Exercise goal:
Compute how many lines in the entries below include the string "first". Only the number is wanted.

------ Information provided ------

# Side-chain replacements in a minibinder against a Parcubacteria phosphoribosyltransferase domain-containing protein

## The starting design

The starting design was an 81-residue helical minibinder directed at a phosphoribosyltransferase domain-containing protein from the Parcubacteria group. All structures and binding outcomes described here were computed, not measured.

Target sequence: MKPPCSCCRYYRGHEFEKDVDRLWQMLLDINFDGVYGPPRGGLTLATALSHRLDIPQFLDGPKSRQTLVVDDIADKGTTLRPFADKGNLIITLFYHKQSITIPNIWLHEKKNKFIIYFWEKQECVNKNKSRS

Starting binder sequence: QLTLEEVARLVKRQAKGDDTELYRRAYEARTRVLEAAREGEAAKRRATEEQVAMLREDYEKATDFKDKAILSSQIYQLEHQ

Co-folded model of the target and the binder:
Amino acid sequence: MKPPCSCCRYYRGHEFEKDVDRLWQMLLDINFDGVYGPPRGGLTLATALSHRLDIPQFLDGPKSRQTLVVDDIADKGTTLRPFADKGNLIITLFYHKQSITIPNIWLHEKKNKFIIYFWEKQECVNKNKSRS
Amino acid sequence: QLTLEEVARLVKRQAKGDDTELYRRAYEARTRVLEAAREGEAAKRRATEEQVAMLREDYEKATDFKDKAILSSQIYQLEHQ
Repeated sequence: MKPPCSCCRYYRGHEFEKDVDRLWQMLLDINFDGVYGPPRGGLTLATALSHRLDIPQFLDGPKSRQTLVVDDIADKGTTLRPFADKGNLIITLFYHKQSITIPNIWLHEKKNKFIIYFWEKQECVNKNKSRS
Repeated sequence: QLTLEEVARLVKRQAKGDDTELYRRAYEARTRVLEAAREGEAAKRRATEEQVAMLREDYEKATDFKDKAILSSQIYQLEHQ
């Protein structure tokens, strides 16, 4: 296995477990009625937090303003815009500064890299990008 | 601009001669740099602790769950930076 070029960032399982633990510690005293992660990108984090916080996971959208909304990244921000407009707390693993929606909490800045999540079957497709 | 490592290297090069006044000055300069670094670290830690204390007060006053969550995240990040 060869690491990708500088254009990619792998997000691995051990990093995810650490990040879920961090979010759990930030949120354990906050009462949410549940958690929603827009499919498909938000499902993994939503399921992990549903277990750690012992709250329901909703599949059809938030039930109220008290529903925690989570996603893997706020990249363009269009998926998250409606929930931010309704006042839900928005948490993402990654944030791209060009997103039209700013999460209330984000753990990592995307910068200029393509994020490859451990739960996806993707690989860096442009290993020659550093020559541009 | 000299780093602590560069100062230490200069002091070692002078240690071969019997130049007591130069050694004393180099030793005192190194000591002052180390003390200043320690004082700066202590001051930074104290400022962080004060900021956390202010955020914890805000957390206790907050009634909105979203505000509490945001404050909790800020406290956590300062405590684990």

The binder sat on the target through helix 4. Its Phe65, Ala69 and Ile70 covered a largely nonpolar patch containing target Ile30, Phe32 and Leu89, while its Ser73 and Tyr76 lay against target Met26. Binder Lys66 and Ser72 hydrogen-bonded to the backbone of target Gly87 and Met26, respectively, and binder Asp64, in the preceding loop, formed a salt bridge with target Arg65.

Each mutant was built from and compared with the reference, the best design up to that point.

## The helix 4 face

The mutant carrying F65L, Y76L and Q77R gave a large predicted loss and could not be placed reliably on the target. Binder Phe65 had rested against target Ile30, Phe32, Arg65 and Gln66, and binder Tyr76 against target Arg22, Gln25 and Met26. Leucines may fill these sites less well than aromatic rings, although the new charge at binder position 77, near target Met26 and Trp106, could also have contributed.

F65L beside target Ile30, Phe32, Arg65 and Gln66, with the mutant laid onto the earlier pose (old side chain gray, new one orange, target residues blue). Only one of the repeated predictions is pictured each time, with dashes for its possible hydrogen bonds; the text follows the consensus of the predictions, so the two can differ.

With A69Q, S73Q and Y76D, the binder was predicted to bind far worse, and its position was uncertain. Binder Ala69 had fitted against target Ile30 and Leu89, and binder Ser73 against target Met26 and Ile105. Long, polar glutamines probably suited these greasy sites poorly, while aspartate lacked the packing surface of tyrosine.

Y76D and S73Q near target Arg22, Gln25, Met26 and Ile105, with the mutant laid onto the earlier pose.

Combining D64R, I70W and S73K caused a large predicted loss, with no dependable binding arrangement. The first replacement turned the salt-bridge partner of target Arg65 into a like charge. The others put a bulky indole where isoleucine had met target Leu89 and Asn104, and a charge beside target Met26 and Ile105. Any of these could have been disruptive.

------
------ Information provided ------

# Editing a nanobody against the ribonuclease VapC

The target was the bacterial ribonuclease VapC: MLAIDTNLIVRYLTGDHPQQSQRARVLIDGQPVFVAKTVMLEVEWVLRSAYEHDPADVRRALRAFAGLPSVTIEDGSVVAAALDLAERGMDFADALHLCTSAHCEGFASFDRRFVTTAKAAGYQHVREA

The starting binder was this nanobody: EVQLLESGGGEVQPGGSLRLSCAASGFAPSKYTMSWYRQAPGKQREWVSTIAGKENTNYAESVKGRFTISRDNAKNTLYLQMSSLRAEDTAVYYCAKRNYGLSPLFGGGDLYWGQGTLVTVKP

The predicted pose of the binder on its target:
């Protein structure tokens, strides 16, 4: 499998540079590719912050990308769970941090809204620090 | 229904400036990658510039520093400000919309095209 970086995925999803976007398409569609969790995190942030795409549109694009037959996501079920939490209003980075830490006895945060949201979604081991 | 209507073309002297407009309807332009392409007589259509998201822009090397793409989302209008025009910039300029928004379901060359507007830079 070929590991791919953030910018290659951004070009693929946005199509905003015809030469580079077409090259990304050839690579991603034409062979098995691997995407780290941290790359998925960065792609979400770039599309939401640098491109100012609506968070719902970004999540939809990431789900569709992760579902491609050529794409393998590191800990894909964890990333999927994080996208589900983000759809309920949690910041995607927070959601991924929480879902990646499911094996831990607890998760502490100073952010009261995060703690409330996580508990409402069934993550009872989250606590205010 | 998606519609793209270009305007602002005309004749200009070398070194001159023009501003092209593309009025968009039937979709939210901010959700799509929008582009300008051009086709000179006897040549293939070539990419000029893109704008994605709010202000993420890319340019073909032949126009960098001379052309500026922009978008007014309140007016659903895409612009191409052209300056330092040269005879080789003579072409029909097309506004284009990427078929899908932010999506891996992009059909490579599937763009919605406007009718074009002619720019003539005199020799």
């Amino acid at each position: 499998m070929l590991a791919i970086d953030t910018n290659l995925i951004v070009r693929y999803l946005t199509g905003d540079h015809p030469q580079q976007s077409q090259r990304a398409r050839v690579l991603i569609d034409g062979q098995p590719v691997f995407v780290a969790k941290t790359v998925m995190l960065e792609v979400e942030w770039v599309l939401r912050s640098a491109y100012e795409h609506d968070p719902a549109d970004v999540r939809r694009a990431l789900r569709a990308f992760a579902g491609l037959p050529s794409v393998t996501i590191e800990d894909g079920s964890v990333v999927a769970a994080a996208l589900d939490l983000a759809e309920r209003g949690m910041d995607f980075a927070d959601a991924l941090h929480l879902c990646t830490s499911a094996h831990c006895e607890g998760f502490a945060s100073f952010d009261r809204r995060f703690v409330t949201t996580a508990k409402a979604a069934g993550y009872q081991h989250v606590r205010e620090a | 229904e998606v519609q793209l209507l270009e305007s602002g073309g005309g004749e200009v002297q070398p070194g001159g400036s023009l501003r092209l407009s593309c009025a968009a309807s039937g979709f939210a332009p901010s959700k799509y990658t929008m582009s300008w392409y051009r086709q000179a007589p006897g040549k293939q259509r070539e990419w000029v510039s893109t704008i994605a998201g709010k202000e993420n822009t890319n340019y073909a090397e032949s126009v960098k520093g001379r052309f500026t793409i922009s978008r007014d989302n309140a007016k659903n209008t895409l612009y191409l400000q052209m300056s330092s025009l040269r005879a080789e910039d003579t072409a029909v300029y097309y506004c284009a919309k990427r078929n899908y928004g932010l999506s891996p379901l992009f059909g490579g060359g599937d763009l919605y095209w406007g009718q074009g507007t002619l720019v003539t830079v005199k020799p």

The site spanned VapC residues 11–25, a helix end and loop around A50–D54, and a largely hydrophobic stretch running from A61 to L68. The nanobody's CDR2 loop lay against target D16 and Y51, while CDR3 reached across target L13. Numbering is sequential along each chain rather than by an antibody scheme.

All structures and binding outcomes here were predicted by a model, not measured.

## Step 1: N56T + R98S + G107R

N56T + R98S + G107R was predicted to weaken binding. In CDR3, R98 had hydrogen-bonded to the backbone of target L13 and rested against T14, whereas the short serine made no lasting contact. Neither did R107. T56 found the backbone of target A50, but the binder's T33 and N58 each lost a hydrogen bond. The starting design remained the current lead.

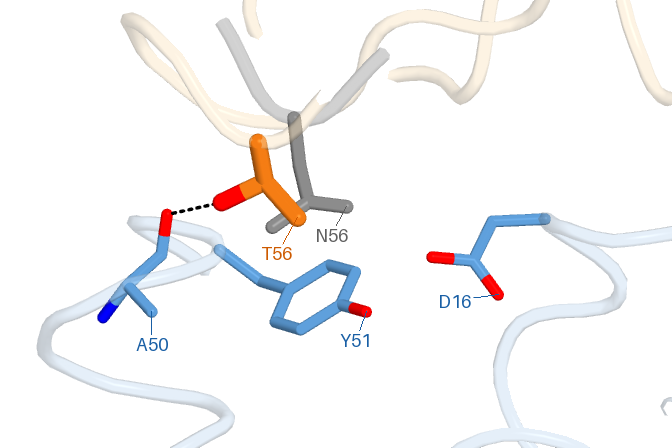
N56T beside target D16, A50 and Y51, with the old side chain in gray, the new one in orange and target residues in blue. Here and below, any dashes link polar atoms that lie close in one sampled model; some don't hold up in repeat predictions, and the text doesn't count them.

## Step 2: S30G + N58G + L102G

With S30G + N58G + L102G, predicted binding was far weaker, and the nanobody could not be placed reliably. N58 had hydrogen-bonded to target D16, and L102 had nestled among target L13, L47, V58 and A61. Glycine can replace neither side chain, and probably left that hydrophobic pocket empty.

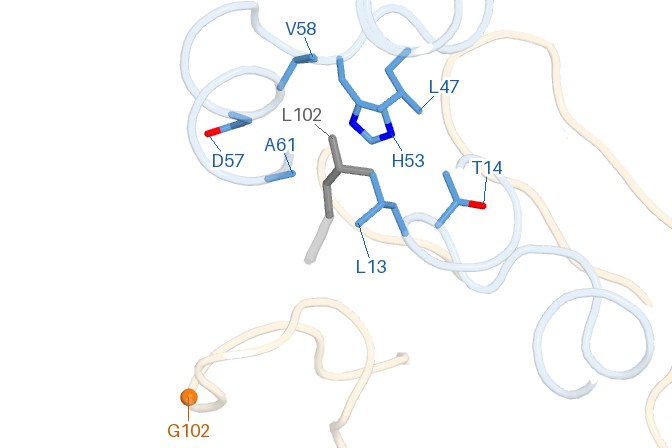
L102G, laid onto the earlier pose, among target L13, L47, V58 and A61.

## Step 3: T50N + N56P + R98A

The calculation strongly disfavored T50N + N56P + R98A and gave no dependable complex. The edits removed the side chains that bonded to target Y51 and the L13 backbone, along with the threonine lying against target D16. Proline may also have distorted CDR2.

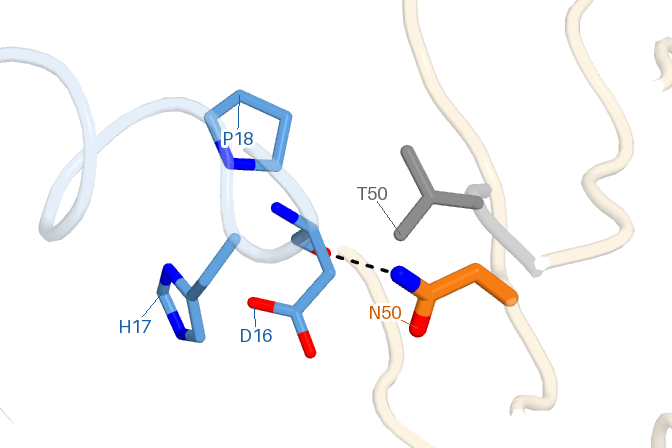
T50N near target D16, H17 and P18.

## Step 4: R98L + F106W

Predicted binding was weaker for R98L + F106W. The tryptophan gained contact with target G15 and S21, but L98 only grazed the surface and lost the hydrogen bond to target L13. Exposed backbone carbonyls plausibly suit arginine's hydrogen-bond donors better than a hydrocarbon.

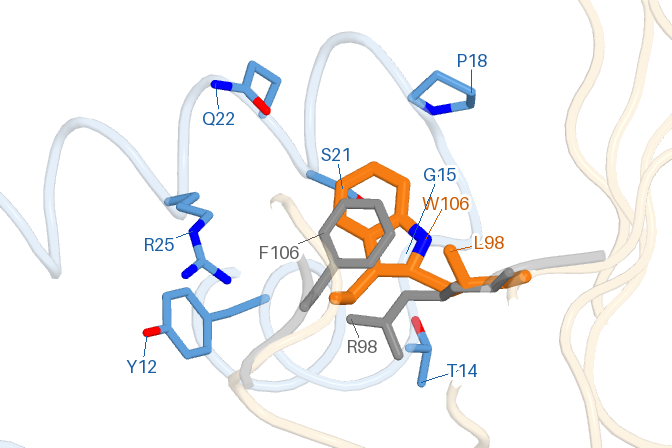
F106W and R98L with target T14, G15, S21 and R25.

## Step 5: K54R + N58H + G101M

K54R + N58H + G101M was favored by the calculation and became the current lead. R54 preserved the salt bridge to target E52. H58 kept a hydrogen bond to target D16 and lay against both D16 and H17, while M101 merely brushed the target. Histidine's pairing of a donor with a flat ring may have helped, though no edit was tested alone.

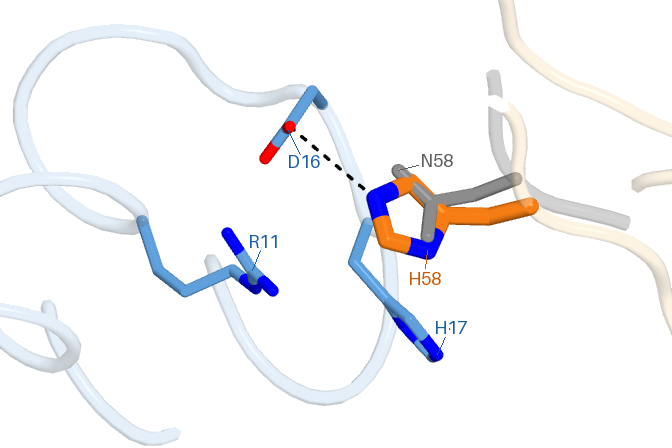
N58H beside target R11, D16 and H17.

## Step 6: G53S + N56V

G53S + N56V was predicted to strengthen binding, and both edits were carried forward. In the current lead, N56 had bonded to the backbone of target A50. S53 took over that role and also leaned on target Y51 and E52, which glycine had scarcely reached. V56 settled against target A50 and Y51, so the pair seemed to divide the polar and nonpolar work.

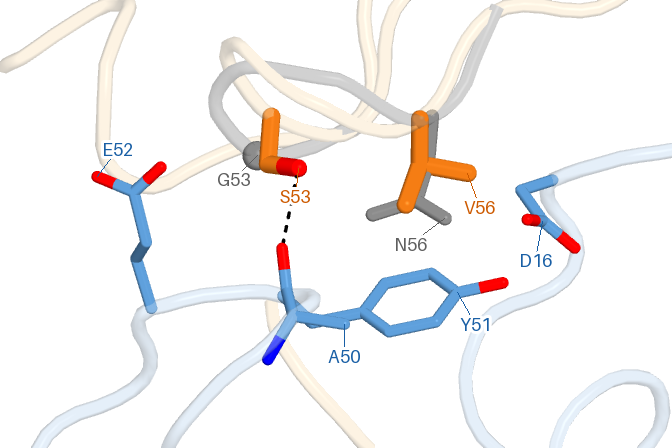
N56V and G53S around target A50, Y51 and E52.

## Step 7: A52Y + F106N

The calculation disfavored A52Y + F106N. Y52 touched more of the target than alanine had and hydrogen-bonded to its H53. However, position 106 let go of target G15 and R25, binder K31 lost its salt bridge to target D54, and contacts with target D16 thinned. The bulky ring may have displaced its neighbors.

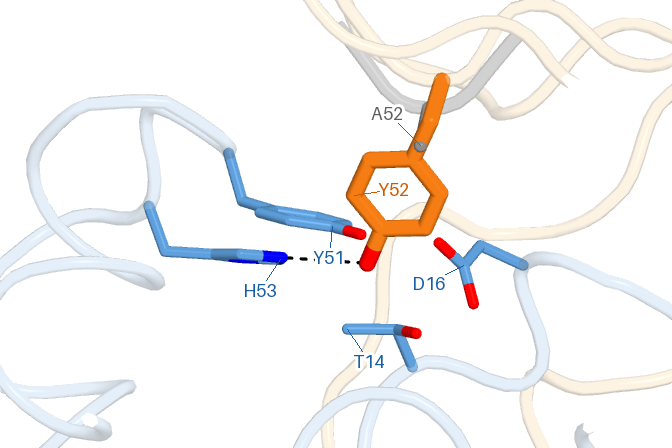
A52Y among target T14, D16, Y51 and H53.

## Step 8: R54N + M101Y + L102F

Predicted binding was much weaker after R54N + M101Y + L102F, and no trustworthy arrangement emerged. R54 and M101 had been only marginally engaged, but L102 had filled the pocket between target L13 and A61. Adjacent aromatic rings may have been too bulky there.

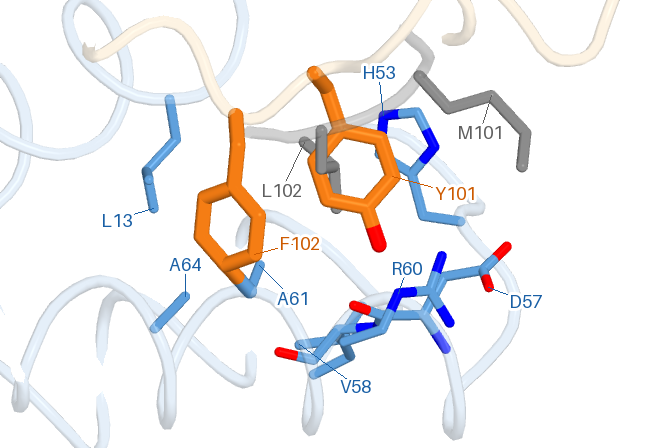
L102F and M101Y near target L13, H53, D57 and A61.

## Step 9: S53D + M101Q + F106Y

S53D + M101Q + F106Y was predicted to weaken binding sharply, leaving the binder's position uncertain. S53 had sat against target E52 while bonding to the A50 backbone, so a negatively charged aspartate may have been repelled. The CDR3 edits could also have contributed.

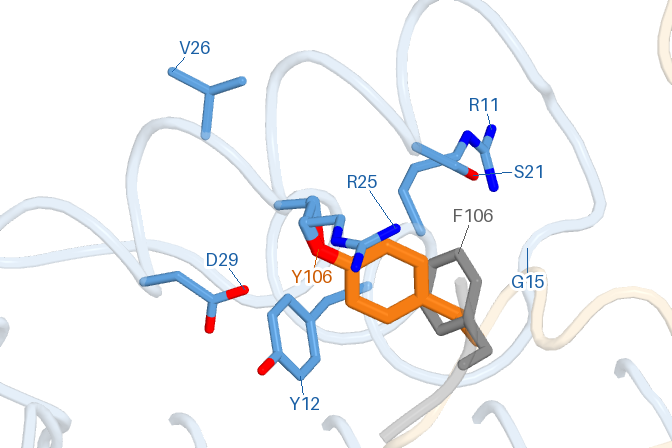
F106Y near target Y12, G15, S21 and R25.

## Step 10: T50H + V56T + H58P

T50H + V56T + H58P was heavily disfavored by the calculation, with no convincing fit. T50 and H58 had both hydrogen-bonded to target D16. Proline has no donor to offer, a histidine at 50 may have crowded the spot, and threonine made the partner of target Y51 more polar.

------
------ Information provided ------

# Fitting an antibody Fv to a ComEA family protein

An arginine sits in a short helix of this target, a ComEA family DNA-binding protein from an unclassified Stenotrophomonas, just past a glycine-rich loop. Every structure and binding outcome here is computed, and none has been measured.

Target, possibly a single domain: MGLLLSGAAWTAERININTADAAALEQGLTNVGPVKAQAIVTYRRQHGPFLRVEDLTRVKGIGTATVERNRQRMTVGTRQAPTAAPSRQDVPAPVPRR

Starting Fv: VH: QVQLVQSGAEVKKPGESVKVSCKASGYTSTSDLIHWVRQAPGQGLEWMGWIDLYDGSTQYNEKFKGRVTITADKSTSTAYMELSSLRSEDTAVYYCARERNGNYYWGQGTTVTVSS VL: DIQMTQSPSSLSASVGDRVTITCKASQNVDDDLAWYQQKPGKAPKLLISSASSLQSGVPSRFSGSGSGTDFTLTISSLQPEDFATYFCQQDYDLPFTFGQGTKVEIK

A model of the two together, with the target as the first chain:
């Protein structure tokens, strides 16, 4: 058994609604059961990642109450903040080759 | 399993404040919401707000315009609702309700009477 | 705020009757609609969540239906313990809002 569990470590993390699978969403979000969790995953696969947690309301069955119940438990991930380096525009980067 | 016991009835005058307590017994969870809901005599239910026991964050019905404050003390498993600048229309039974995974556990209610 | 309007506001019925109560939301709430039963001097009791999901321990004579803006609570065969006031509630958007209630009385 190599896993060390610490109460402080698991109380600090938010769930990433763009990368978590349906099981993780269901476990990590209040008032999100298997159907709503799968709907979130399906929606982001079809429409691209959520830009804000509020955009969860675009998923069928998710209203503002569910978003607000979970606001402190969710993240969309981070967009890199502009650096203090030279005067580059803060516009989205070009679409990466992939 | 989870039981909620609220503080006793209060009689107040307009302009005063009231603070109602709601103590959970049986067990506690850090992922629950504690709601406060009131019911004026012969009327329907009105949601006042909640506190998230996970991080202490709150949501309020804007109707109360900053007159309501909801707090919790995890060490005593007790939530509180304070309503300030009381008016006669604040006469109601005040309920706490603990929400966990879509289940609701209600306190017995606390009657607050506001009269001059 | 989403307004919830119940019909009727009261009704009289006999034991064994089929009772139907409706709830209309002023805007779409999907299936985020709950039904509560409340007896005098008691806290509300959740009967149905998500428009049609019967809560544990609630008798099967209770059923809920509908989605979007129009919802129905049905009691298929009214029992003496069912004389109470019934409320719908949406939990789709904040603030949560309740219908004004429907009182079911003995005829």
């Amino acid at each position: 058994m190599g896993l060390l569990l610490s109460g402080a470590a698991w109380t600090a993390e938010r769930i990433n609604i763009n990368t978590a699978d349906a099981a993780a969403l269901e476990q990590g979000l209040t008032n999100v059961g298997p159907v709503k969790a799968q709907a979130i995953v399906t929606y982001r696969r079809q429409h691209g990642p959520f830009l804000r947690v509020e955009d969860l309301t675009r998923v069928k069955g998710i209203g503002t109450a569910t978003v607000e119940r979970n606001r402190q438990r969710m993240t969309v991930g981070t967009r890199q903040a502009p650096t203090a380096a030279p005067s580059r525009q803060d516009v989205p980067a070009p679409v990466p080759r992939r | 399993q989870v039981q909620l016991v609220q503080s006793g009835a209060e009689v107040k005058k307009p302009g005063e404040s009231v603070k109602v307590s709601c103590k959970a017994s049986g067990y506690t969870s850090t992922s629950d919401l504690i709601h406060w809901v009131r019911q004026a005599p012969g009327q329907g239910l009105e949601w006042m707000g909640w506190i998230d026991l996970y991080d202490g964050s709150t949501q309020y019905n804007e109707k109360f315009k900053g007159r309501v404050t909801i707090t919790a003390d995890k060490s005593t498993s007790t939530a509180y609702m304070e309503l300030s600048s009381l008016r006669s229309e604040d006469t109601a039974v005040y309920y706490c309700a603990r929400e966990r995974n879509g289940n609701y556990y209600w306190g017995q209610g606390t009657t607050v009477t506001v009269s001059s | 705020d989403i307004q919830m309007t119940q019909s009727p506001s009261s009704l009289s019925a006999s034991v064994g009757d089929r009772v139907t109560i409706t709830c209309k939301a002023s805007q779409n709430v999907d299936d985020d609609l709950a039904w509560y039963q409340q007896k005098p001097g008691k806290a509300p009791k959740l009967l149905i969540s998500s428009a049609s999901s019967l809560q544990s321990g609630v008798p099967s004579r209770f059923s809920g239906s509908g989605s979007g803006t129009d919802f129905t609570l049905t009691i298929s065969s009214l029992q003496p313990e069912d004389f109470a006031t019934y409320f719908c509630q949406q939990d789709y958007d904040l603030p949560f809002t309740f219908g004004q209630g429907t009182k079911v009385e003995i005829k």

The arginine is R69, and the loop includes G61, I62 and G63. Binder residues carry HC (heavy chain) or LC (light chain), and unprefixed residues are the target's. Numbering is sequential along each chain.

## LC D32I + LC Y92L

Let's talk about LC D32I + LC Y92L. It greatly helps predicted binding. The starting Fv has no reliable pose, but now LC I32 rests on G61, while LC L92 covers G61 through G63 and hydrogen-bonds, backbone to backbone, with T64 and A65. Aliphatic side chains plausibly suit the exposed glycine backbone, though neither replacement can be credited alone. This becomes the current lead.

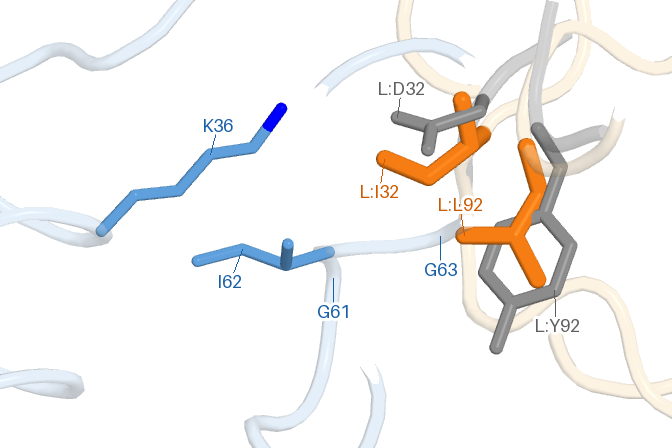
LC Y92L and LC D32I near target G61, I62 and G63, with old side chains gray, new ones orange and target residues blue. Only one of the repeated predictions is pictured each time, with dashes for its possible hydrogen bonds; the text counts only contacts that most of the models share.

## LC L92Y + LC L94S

------

Exercise output:
2